In Hartmann v. Winchell, 296 N. Y. 296(73 NE2d 30) (1947), the Court of Appeals of New York, in deciding that the broadcasting of a written script over the radio constituted the publication of a libel, relied on Forrester v. Tyrrell, 9 Times L. R. 257 (1893), an English opinion. In Forrester, the court cited three similar decisions from Coke's Reports, Snyder v. Andrews, 6 Barb. 43 (1849); John Lamb's Case, 9 Co. Rep. 59b (1610); De Libellis Famosis, 5 Co. Rep. 125a (1605), all of which held that the reading out loud of a defamatory letter to a stranger constituted libel. "By the great weight of authority in other states this rule coming down from Coke's time and declared in Forrester v. Tyrrell, supra, is the law today. M'Coombs v. Tuttle, 5 Blackf. (Ind.) 431; Bander v. Metropolitan Life Ins. Co., 313 Mass. 337 [47 NE2d 595]; Peterson v. Western Union Telegraph Co., 72 Minn. 41 [74 NW 1022, 40 LRA 661, 71 ASR 461]; Ohio Public Service Co. v. Myers, 54 Ohio App. 40[6 NE2d 29]; Adams v. Lawson, 17 Grat. (Va.), 250 [94 AD 455]." Hartmann v. Winchell, supra, p. 299. Accord, Gibson v. Kincaid, 140 Ind. App. 186(221 NE2d 834) (1967); Charles Parker Co. v. Silver City Crystal Co., 142 Conn. 605 (116 A2d 440) (1955); Niehoff v. Sahagian, 149 Me. 396 (103 A2d 211) (1954); Ostrowe v. Lee, 256 N. Y. 36 (175 NE 505) (1931); Hedgpeth v. Coleman, 183 N. C. 309 (111 SE 517) (1922).

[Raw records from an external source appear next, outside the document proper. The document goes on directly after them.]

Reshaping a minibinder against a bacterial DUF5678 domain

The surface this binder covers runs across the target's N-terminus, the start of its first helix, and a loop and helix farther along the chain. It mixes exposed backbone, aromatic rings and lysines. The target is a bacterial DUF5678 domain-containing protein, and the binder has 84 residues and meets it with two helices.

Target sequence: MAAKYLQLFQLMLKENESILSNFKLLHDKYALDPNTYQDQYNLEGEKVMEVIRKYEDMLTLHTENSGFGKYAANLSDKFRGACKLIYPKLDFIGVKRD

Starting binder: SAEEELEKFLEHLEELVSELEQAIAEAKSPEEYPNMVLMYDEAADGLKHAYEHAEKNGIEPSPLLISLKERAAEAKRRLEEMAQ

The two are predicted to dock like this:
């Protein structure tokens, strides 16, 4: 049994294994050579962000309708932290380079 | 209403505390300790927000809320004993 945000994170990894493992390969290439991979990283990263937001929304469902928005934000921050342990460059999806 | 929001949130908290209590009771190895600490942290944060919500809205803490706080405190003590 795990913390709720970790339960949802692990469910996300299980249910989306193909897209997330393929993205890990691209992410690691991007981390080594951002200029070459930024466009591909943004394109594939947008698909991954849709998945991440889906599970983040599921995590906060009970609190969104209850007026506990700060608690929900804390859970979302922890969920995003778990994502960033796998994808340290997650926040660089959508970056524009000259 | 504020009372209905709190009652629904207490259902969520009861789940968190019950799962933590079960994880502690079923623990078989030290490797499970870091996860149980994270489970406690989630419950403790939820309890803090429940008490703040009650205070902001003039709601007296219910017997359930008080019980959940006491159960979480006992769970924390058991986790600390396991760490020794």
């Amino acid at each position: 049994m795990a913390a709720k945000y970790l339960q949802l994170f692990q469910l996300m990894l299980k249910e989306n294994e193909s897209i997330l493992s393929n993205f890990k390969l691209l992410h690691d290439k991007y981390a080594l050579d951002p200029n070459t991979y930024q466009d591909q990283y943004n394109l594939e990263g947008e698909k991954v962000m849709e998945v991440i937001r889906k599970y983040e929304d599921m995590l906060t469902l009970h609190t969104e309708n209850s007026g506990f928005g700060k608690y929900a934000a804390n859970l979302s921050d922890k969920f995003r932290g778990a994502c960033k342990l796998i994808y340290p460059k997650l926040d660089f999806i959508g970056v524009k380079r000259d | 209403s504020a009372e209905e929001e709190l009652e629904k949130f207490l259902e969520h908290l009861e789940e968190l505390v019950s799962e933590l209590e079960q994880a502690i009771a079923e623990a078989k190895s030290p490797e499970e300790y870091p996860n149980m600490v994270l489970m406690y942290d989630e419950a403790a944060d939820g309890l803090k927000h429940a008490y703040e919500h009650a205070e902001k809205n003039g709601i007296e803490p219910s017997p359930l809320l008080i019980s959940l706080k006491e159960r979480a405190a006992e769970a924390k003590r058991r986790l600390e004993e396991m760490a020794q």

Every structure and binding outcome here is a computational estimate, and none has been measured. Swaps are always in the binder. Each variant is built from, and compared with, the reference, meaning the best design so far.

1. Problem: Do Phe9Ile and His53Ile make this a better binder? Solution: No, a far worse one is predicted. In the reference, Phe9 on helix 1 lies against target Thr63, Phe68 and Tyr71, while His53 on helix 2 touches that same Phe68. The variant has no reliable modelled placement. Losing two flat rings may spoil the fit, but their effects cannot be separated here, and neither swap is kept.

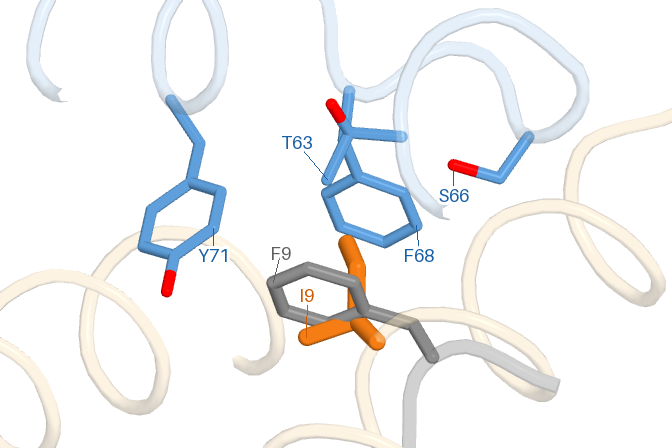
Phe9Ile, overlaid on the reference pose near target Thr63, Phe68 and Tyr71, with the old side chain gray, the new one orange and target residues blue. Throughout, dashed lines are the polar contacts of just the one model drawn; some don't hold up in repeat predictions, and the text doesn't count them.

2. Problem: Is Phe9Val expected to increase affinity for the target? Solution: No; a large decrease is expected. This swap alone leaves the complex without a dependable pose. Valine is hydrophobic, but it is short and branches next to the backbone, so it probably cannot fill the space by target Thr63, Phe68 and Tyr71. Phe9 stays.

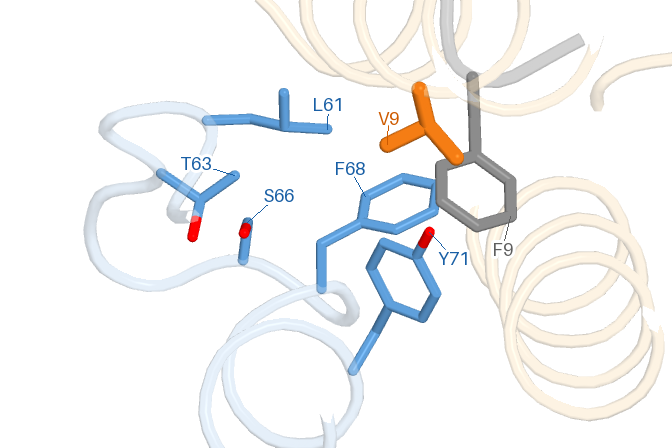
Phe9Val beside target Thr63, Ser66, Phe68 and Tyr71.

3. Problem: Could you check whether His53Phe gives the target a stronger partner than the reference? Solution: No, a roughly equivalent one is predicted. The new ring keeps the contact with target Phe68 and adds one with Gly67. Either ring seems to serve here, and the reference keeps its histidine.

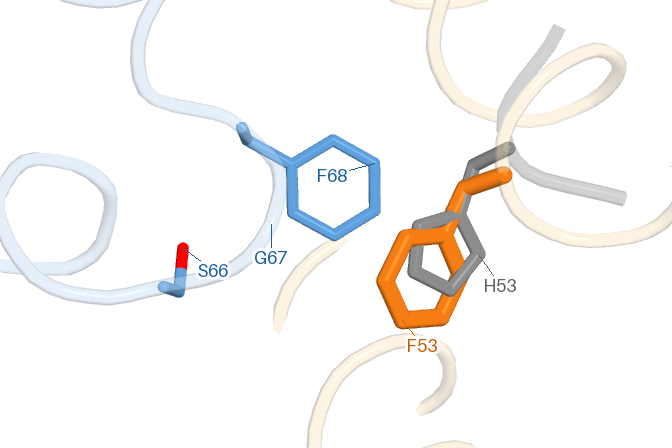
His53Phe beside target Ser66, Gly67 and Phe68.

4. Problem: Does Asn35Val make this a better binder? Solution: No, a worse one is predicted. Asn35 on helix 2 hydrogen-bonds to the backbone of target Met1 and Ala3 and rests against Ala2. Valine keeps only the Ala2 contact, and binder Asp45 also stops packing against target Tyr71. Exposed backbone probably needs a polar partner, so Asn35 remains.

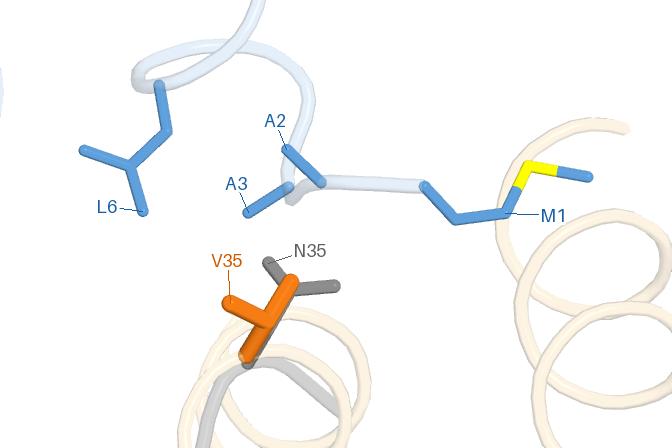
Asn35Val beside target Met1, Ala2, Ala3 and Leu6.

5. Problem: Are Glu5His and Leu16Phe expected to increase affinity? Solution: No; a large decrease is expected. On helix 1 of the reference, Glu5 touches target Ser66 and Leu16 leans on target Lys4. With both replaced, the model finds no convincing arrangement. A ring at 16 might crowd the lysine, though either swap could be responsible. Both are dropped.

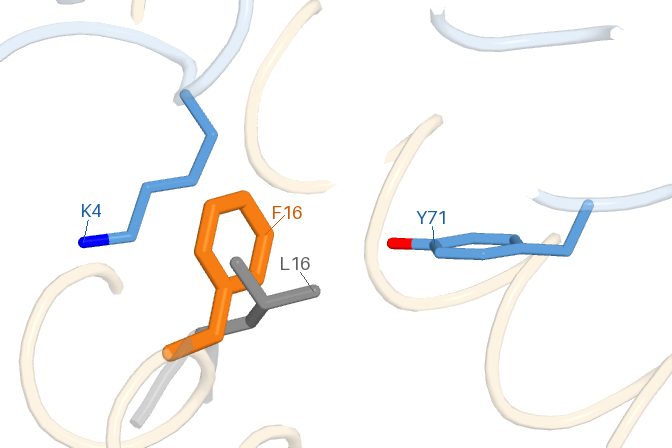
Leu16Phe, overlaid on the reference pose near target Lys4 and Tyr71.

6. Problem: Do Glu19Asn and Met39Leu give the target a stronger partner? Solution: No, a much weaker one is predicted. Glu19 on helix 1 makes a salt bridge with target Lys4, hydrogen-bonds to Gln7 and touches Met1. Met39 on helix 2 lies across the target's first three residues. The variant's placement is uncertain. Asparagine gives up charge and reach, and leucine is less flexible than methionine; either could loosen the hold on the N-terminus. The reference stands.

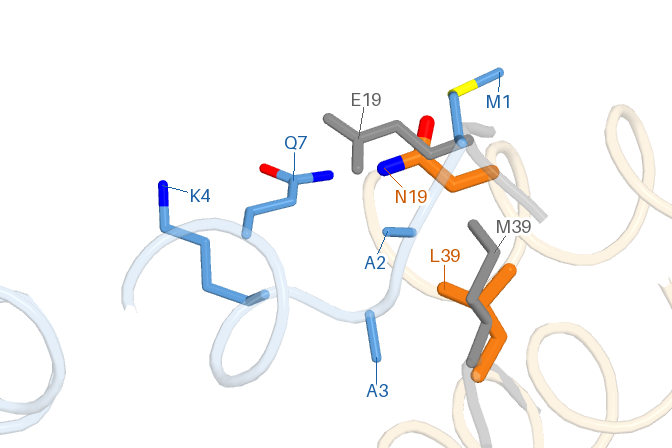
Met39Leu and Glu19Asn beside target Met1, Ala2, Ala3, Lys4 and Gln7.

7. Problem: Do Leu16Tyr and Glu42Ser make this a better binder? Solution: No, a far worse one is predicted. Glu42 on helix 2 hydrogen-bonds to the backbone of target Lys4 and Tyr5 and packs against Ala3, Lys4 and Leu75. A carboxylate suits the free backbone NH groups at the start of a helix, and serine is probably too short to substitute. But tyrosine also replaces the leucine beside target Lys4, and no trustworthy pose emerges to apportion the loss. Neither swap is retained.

The reasoning of these other states persuades us to adopt a similar rule, perhaps best expressed by Justice Cardozo in Ostrowe v. Lee, supra, p.39. "The schism in the law of defamation between the older wrong of slander and the newer one of libel is not the product of mere accident. [Cits.] It has its genesis in evils which the years have not erased. Many things that are defamatory may be said with impunity through the medium of speech. Not so, however, when speech is caught upon the wing and transmuted into print. What gives the sting to the writing *787 is its permanence of form. The spoken word dissolves, but the written one abides and perpetuates the scandal." Thus it is the writing of the defamatory words that distinguishes libel from slander. The fact that the defamation is then communicated orally does not erase this distinction. The written words remain on the page, available to be read by and to others. This is the essence of libel.

We therefore hold that the oral communication of a written defamation constitutes libel. Since the Court of Appeals did not consider the defendant-appellant's other contentions as to libel, we reverse and remand this case for further consideration not inconsistent with this opinion.

Judgment reversed and remanded. All the Justices concur.